------ Provided entries

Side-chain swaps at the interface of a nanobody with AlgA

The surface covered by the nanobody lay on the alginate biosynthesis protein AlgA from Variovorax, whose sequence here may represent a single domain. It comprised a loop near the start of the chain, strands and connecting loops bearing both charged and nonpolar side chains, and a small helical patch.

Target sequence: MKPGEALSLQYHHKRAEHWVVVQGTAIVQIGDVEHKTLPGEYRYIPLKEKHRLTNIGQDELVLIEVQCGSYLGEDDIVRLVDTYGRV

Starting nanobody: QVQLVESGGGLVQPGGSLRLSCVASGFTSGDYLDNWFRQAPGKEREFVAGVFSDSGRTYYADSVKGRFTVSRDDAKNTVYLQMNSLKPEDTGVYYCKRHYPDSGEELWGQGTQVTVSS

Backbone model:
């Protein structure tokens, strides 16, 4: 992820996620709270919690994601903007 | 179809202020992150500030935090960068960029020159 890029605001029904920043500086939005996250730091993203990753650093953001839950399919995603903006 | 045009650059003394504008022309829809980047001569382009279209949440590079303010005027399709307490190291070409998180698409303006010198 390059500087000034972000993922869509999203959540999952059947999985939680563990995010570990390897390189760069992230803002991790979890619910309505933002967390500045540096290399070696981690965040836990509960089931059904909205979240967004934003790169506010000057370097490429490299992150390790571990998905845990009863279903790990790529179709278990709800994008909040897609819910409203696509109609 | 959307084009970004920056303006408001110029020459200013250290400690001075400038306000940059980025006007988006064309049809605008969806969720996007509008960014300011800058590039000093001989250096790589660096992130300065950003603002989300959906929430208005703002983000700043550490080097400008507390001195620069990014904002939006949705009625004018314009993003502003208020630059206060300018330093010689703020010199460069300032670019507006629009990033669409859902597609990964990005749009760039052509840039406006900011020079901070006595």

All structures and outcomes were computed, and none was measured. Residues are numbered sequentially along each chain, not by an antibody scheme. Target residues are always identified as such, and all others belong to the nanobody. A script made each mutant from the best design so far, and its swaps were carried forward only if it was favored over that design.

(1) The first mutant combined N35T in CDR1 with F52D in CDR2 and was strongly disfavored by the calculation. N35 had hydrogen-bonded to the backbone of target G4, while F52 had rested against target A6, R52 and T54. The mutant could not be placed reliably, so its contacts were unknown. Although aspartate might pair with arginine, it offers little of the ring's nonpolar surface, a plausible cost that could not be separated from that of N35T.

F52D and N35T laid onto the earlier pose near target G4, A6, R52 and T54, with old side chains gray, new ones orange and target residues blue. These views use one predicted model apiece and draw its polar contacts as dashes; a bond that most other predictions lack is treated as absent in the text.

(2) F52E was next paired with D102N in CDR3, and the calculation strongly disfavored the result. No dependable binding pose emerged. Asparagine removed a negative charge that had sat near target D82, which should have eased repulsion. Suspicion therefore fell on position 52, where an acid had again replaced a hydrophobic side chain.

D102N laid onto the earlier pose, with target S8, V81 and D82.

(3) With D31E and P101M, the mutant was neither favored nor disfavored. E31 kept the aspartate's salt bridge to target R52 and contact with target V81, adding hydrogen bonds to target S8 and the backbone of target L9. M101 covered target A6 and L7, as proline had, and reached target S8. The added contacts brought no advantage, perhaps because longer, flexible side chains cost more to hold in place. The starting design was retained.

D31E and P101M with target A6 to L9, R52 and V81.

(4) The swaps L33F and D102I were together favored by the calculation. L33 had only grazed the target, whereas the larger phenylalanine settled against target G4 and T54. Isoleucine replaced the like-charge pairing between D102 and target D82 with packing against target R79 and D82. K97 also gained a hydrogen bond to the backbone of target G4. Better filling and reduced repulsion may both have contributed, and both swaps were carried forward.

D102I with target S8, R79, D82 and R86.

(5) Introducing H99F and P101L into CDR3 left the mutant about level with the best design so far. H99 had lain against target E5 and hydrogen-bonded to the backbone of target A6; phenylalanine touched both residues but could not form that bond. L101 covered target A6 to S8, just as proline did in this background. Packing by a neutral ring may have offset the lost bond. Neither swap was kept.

------------
------ Provided entries

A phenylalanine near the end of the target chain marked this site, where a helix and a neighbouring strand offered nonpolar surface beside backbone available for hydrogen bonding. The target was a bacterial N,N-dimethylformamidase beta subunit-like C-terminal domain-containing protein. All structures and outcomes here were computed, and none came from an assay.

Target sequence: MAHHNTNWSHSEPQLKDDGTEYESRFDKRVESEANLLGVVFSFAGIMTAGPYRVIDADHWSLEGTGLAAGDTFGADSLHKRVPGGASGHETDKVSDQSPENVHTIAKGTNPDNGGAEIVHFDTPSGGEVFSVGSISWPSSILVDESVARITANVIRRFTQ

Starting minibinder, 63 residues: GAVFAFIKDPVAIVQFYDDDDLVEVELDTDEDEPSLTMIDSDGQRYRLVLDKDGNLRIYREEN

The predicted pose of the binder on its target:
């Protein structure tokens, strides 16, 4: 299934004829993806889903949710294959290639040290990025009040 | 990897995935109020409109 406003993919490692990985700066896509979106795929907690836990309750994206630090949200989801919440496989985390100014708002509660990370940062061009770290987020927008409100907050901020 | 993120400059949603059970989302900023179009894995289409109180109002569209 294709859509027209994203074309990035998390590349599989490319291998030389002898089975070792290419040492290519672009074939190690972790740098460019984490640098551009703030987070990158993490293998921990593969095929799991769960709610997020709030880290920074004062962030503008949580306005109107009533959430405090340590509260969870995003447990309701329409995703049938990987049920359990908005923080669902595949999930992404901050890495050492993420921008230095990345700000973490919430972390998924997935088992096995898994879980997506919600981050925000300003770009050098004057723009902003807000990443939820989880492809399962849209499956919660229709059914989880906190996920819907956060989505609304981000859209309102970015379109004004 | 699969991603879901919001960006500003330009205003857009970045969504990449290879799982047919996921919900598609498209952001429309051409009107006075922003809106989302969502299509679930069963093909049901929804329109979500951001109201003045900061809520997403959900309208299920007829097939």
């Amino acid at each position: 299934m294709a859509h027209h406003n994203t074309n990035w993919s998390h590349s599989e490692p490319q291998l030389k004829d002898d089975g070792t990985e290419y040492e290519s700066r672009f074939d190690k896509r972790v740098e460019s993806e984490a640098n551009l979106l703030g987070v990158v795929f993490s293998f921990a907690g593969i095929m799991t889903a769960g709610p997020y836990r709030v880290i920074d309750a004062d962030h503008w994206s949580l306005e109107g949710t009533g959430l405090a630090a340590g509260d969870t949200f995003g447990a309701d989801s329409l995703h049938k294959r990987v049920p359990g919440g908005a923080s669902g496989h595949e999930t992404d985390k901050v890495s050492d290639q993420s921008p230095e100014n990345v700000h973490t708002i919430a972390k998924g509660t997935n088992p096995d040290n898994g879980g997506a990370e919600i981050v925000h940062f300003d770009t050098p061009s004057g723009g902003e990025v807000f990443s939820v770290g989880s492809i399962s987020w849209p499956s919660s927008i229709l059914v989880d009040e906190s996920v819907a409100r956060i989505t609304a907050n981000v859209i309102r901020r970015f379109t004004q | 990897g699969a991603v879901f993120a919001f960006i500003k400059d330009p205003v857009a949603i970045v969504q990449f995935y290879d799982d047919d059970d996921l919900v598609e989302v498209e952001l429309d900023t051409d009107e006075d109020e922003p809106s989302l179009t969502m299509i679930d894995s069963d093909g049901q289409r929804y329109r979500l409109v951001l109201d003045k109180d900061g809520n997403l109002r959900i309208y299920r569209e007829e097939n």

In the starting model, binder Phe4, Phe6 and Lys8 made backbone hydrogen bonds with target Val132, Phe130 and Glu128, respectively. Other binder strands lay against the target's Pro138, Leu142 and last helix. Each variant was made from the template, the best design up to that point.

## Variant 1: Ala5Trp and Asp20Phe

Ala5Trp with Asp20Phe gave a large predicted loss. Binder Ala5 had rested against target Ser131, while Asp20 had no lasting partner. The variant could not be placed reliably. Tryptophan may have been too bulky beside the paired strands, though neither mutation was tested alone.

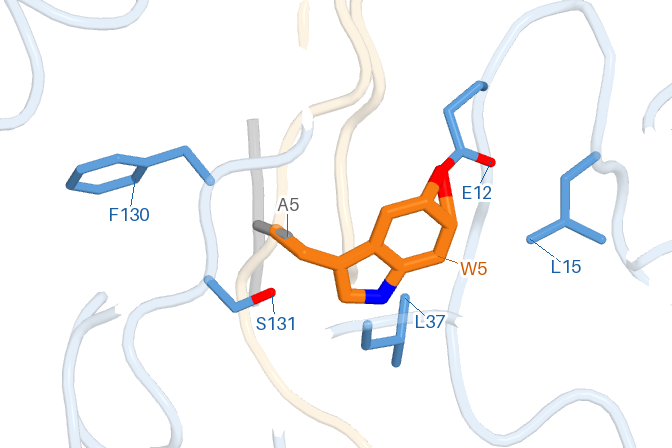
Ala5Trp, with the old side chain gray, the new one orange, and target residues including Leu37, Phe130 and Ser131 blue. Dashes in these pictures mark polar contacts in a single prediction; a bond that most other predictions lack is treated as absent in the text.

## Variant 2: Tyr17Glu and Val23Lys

------------
------ Provided entries

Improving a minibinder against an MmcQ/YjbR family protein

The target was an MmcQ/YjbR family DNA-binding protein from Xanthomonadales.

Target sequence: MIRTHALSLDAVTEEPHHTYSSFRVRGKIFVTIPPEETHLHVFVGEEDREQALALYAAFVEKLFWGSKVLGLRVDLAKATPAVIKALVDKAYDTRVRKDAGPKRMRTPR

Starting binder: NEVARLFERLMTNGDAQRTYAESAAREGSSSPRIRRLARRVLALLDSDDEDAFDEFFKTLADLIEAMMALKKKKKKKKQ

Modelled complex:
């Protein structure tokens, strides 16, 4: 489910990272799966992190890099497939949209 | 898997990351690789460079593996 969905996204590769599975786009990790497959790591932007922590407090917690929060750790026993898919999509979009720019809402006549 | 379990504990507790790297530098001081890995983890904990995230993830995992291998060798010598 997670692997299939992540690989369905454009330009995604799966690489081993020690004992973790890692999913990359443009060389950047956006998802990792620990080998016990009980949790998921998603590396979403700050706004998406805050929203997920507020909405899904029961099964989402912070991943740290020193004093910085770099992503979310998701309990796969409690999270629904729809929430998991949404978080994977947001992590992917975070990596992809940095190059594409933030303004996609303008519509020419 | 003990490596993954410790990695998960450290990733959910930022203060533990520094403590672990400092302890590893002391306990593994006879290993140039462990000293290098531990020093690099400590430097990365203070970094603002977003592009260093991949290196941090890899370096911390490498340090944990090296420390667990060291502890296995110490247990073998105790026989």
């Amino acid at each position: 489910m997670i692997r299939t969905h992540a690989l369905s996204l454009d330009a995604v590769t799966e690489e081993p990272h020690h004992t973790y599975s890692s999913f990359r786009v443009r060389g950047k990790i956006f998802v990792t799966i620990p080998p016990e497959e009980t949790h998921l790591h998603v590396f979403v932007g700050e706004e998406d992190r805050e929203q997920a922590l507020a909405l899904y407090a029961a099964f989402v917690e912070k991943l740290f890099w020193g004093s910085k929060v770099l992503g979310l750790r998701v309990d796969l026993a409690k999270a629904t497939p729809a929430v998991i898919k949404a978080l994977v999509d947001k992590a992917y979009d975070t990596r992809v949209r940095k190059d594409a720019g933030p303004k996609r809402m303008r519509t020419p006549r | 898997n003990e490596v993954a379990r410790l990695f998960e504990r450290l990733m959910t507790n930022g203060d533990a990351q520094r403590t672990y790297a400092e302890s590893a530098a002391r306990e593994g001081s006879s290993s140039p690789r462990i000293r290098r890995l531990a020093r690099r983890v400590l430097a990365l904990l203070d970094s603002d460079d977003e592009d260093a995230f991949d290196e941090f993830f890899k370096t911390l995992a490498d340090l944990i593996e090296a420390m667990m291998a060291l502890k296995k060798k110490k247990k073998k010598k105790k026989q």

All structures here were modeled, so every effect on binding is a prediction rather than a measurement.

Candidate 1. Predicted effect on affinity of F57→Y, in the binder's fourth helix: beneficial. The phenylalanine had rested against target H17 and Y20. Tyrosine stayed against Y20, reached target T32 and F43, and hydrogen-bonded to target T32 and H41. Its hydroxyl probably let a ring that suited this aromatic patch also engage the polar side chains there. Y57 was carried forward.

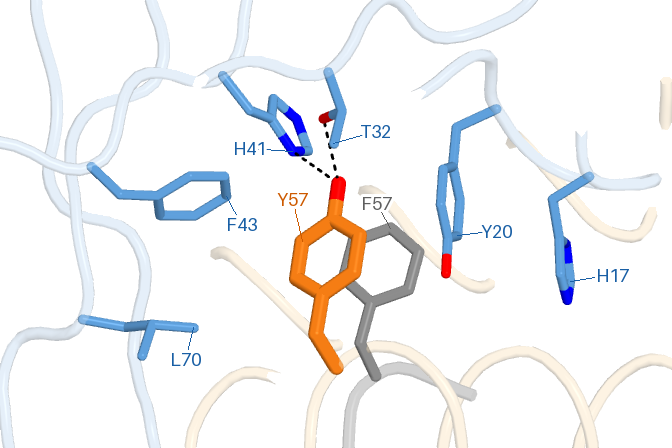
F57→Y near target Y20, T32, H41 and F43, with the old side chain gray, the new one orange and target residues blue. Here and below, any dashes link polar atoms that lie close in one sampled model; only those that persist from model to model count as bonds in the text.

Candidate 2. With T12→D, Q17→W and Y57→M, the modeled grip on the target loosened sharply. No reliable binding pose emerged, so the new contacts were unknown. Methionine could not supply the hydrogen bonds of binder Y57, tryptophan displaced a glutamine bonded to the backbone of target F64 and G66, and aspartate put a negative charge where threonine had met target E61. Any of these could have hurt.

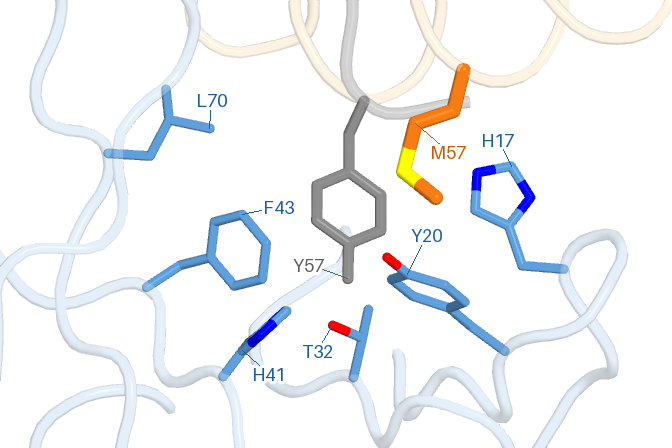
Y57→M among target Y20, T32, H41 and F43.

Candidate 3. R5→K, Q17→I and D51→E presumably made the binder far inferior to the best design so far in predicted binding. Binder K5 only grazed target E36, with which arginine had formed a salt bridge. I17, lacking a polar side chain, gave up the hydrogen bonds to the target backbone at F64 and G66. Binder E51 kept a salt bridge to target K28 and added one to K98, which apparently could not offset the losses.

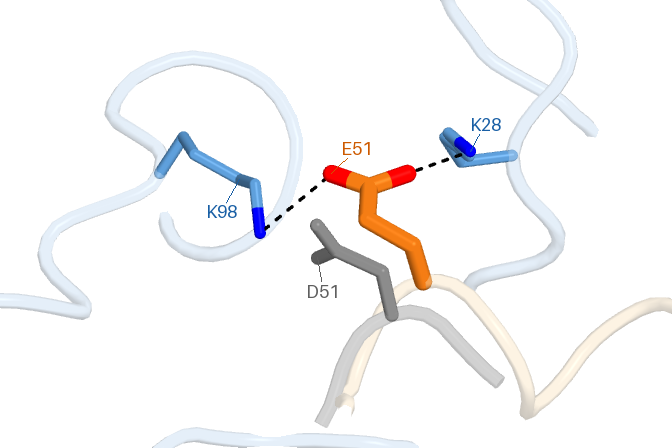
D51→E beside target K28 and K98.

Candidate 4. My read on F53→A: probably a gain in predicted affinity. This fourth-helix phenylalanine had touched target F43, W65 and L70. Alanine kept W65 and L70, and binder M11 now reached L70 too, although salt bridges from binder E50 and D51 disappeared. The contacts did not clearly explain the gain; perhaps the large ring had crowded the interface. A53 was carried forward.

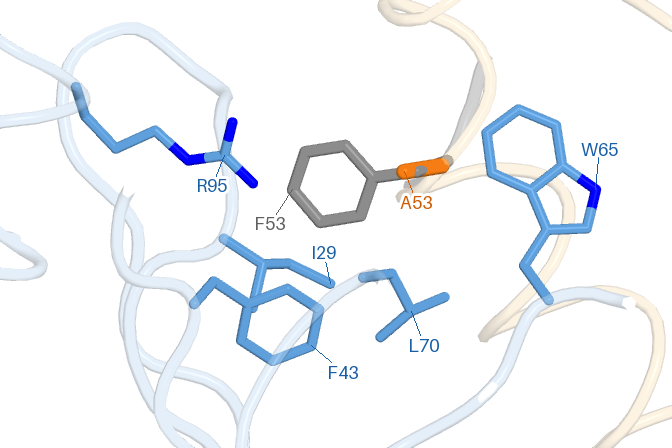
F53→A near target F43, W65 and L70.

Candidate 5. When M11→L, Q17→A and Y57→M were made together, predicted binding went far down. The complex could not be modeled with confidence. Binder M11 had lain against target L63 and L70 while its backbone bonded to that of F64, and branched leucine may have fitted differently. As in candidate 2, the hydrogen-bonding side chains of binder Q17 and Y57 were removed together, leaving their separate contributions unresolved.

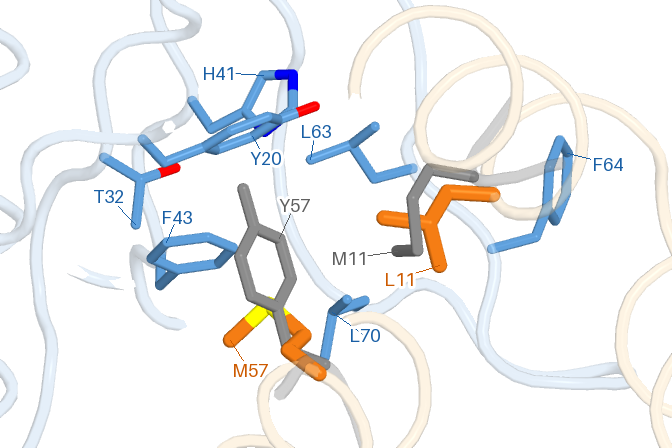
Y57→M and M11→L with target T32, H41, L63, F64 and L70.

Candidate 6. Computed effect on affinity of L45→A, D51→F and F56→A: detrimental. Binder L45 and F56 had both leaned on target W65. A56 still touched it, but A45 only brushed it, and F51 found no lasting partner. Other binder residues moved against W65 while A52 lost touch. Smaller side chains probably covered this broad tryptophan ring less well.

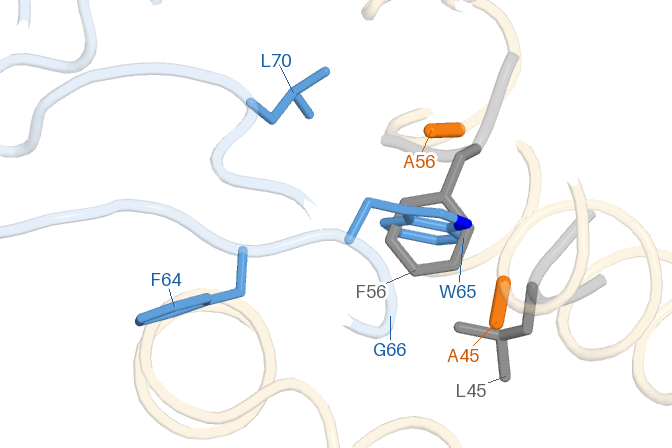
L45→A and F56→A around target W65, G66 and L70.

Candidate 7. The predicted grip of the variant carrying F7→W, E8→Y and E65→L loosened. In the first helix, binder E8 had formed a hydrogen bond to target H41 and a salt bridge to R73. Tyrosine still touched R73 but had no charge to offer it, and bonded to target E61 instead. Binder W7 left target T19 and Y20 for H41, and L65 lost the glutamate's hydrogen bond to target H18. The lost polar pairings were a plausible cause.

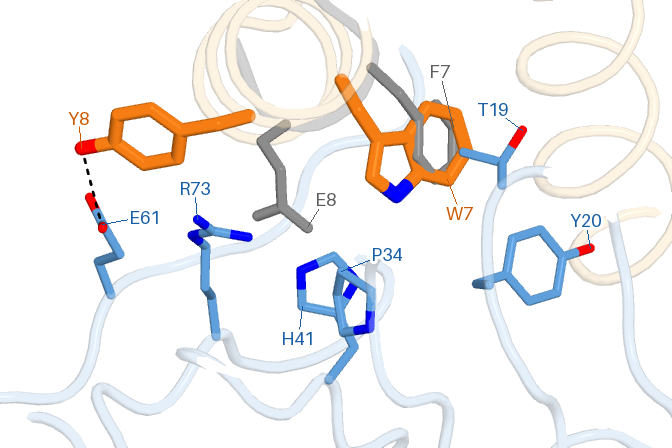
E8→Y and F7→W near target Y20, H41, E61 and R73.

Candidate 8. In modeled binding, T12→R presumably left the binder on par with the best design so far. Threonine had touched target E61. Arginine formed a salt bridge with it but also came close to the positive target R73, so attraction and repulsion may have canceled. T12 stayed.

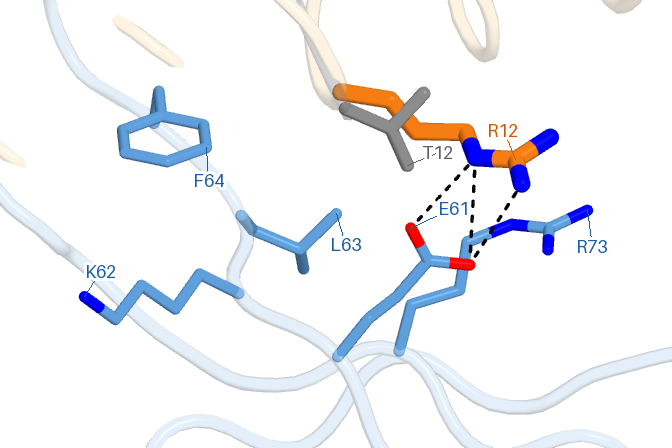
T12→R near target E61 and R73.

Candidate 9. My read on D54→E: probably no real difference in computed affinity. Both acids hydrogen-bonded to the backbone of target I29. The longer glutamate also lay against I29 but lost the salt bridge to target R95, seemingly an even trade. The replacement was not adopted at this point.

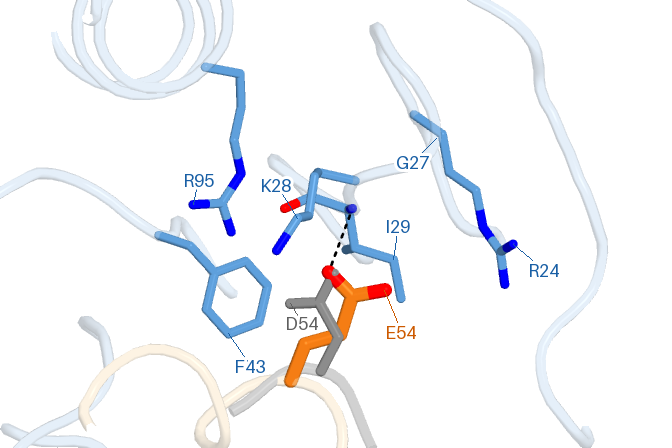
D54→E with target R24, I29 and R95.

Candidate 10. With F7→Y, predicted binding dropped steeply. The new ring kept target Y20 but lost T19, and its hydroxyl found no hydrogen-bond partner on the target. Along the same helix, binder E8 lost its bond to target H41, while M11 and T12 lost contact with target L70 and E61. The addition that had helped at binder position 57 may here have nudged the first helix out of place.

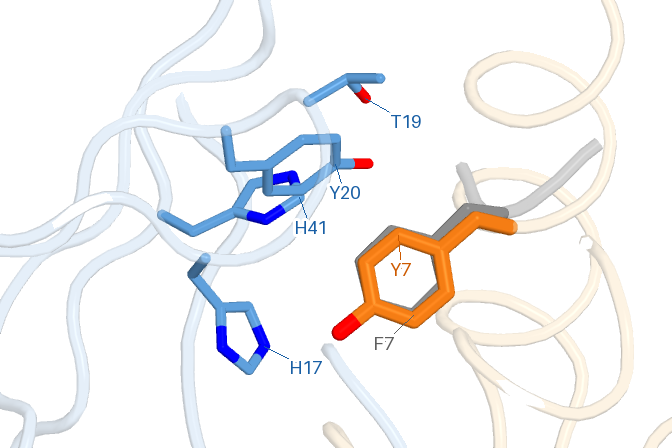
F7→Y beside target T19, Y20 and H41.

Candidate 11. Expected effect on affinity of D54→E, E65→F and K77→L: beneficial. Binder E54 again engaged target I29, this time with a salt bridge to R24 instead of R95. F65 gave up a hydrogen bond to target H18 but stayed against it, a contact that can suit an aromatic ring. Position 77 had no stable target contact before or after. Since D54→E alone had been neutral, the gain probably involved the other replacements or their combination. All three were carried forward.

------------

> [What is expected]:
Of the entries above, repeat exactly the lines from the line with "Starting minibinder, 63" through the line with "The predicted pose", both of them included.

> [Response to this task]:
Starting minibinder, 63 residues: GAVFAFIKDPVAIVQFYDDDDLVEVELDTDEDEPSLTMIDSDGQRYRLVLDKDGNLRIYREEN

The predicted pose of the binder on its target:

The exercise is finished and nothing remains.